- Task item
Starting at the line below that contains "Then comes Q22L, a" and ending at the line that contains "## F25R and A48N", retype each line exactly as it stands, but omit the pictures.

- Data provided
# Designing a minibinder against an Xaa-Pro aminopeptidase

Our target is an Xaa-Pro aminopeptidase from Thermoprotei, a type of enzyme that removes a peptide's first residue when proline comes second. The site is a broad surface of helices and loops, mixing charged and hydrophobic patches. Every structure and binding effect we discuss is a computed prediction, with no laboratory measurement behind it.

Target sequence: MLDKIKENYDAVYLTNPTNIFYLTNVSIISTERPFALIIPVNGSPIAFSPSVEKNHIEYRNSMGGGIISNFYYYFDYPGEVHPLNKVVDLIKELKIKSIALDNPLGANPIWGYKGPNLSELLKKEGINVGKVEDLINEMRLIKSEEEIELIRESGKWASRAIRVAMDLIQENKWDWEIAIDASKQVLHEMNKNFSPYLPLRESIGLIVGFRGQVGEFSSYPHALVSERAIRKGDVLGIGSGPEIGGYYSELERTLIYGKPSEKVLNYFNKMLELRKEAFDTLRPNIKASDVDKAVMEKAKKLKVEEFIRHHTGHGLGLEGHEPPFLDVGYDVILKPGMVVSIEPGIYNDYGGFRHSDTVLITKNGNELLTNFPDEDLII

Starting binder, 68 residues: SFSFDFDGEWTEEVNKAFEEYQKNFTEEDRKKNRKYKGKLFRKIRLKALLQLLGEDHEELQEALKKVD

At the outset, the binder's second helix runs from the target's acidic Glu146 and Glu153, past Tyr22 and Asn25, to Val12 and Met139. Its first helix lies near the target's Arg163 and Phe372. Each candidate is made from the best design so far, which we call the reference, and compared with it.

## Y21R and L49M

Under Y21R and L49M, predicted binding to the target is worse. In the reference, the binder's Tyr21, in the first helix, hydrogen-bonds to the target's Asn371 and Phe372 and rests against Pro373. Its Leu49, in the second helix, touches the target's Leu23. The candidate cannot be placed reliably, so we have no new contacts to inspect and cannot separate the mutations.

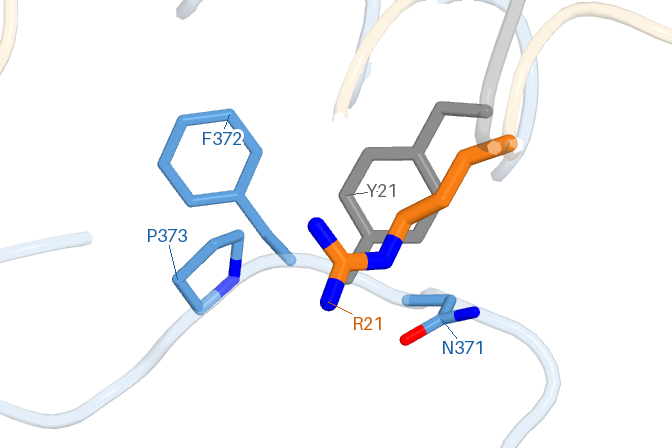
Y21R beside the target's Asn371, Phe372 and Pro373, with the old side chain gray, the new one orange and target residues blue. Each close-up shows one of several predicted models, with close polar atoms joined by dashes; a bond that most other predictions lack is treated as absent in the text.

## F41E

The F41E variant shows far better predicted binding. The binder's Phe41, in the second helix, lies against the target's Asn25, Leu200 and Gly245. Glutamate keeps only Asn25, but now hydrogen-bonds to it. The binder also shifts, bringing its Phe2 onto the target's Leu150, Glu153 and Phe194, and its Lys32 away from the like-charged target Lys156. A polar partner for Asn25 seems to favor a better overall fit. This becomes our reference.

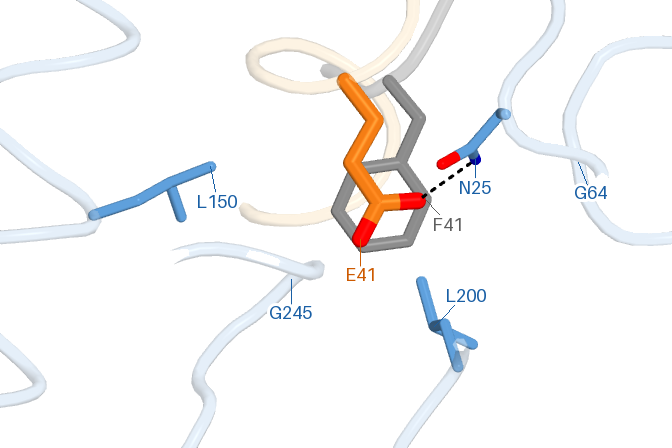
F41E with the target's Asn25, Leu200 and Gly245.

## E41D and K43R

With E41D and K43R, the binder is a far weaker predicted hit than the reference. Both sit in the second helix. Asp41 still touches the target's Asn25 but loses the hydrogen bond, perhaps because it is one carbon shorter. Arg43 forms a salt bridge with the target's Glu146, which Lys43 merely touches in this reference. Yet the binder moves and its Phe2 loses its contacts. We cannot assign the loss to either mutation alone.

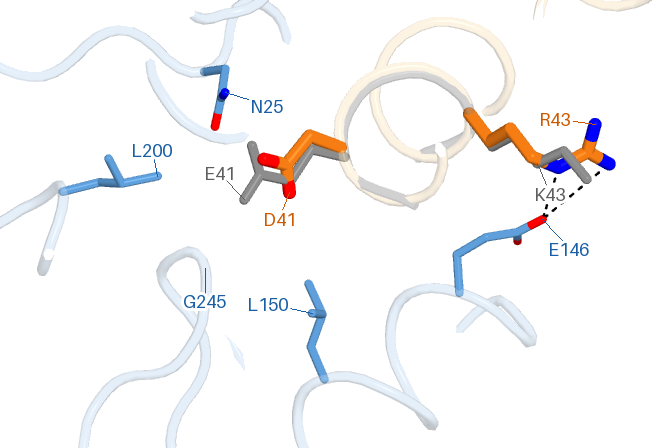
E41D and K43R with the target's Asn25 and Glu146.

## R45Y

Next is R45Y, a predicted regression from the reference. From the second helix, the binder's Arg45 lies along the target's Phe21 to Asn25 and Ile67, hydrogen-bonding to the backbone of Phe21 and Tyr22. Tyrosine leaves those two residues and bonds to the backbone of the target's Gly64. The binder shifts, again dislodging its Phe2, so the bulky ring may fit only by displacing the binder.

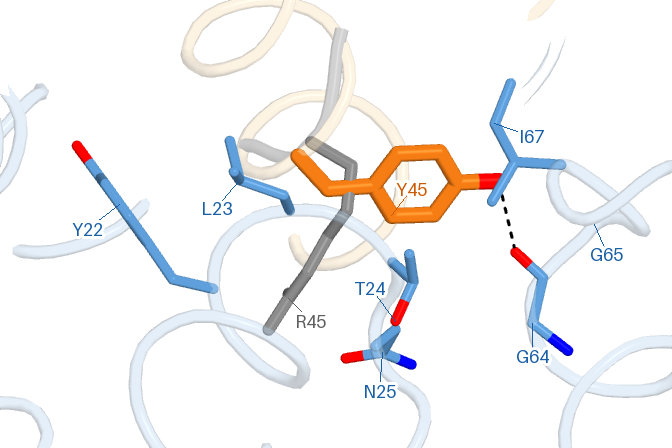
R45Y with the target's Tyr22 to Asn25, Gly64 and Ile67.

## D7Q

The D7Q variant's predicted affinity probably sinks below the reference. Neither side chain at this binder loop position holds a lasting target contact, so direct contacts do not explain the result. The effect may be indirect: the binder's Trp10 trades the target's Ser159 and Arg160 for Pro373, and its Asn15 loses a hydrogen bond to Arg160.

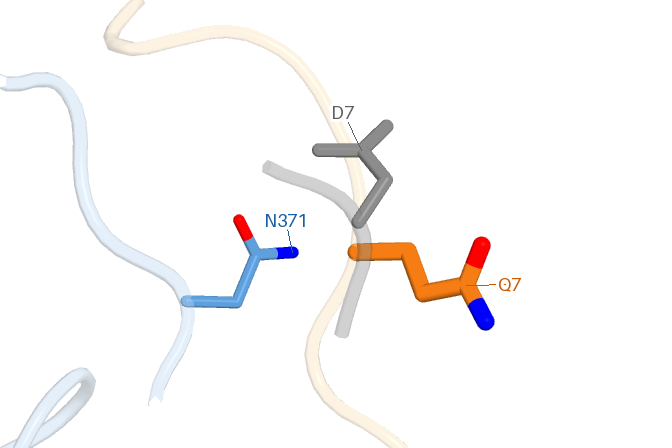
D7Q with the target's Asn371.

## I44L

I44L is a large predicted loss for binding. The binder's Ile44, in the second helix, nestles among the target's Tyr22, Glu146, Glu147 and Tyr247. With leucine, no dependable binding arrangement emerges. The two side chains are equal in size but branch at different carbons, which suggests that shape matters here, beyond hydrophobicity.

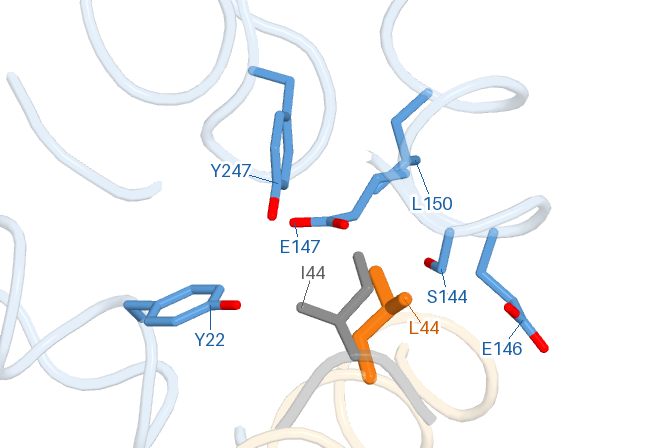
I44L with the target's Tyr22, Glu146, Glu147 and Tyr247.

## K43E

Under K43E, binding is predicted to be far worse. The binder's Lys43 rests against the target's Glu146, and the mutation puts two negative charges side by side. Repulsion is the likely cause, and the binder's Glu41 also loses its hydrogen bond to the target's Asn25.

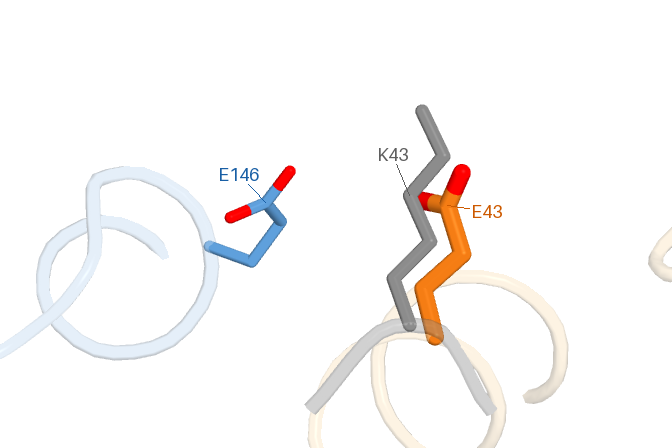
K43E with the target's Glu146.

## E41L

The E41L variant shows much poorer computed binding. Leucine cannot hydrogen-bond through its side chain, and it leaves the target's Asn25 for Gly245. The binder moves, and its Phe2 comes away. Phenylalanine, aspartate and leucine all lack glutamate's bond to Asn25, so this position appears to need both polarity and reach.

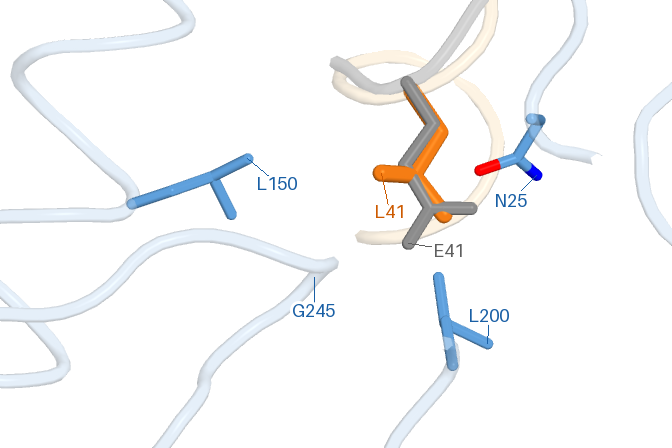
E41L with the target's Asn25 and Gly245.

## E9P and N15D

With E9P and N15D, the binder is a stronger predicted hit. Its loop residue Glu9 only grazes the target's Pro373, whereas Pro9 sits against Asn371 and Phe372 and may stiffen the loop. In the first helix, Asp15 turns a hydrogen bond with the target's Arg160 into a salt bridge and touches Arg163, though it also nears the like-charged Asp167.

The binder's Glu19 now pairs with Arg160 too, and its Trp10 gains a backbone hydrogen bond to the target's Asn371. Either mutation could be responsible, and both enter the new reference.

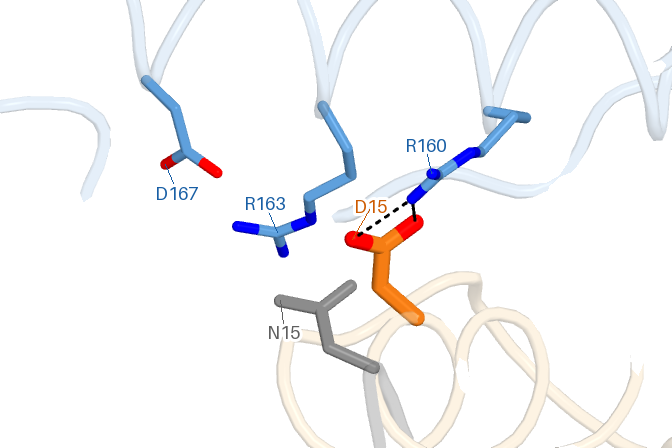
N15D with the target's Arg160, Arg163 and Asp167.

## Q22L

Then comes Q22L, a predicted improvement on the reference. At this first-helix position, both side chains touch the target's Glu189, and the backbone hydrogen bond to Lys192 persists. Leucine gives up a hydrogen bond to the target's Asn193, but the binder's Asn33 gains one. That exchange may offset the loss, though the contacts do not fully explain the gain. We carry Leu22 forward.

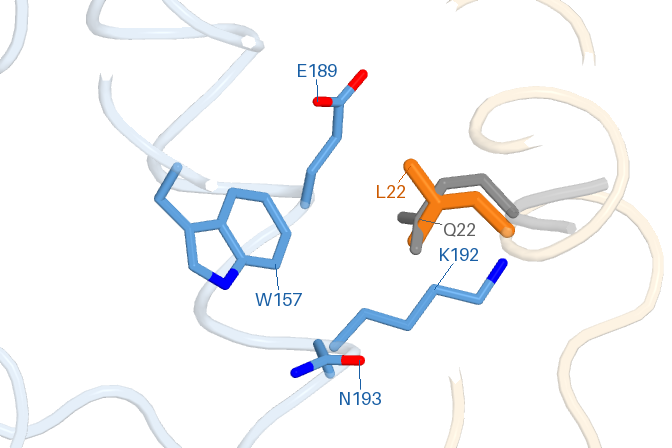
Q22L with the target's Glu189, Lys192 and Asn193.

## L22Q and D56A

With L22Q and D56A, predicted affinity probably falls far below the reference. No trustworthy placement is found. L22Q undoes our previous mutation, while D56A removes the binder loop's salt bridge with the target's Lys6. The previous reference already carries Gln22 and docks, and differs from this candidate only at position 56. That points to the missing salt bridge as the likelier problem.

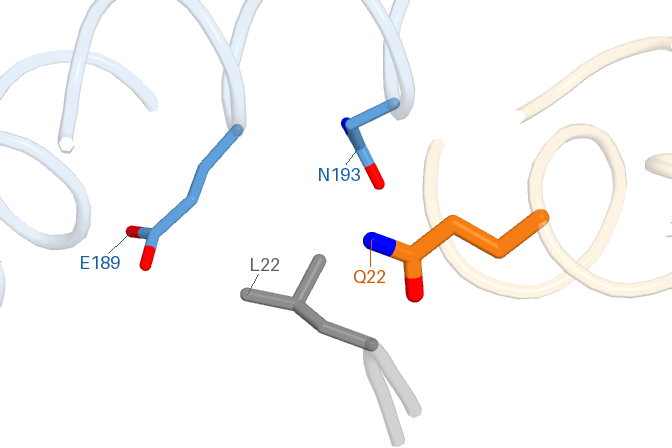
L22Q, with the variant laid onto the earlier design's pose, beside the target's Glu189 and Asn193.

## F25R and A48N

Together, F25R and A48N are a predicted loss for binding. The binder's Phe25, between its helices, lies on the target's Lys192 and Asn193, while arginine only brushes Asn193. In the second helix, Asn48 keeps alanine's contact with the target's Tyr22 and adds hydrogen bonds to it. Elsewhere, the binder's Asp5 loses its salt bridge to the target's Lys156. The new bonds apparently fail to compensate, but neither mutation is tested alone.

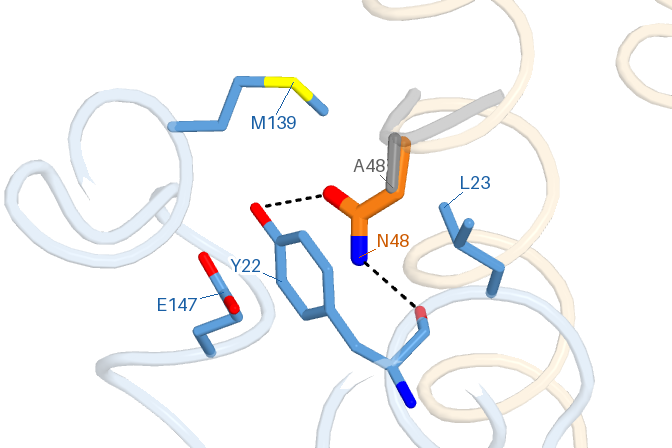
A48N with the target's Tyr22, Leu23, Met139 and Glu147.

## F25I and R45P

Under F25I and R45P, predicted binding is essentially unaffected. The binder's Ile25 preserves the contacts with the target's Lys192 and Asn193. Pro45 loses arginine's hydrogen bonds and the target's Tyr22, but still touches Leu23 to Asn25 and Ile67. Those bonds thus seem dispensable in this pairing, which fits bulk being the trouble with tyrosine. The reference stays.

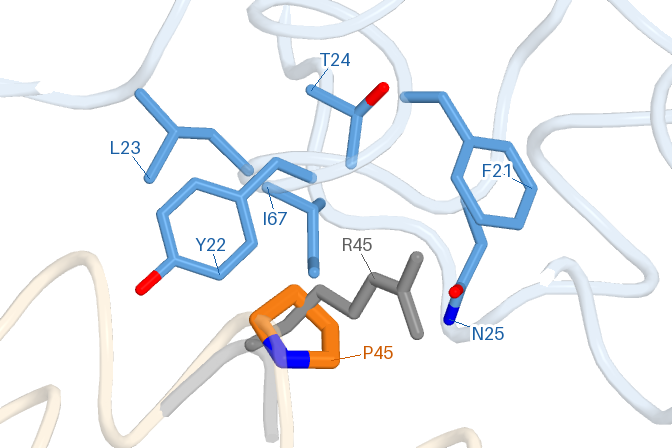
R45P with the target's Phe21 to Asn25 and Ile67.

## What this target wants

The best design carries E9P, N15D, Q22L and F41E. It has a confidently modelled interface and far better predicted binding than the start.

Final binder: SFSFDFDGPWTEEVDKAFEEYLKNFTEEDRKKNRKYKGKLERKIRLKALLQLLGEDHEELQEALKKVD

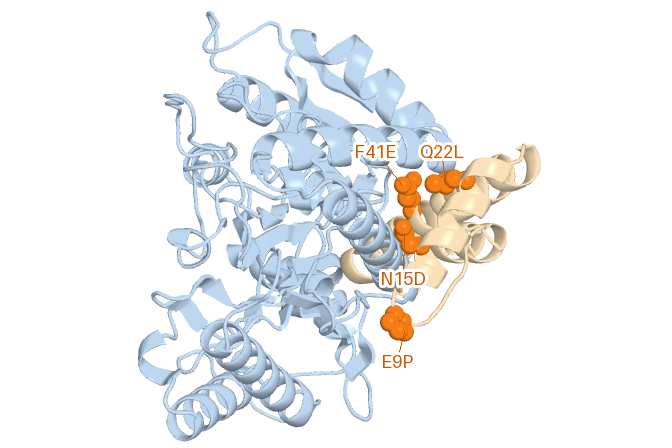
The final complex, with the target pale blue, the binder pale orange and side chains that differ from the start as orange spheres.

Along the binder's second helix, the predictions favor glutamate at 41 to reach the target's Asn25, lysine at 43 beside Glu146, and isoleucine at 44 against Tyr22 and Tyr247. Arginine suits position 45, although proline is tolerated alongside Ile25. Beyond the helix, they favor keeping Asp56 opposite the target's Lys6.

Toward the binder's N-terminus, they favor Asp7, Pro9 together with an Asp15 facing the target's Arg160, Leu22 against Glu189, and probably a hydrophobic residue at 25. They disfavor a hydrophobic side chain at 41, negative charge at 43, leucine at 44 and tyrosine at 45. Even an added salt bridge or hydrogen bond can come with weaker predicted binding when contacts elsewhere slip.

- Written solution
Then comes Q22L, a predicted improvement on the reference. At this first-helix position, both side chains touch the target's Glu189, and the backbone hydrogen bond to Lys192 persists. Leucine gives up a hydrogen bond to the target's Asn193, but the binder's Asn33 gains one. That exchange may offset the loss, though the contacts do not fully explain the gain. We carry Leu22 forward.

Q22L with the target's Glu189, Lys192 and Asn193.

## L22Q and D56A

With L22Q and D56A, predicted affinity probably falls far below the reference. No trustworthy placement is found. L22Q undoes our previous mutation, while D56A removes the binder loop's salt bridge with the target's Lys6. The previous reference already carries Gln22 and docks, and differs from this candidate only at position 56. That points to the missing salt bridge as the likelier problem.

L22Q, with the variant laid onto the earlier design's pose, beside the target's Glu189 and Asn193.

## F25R and A48N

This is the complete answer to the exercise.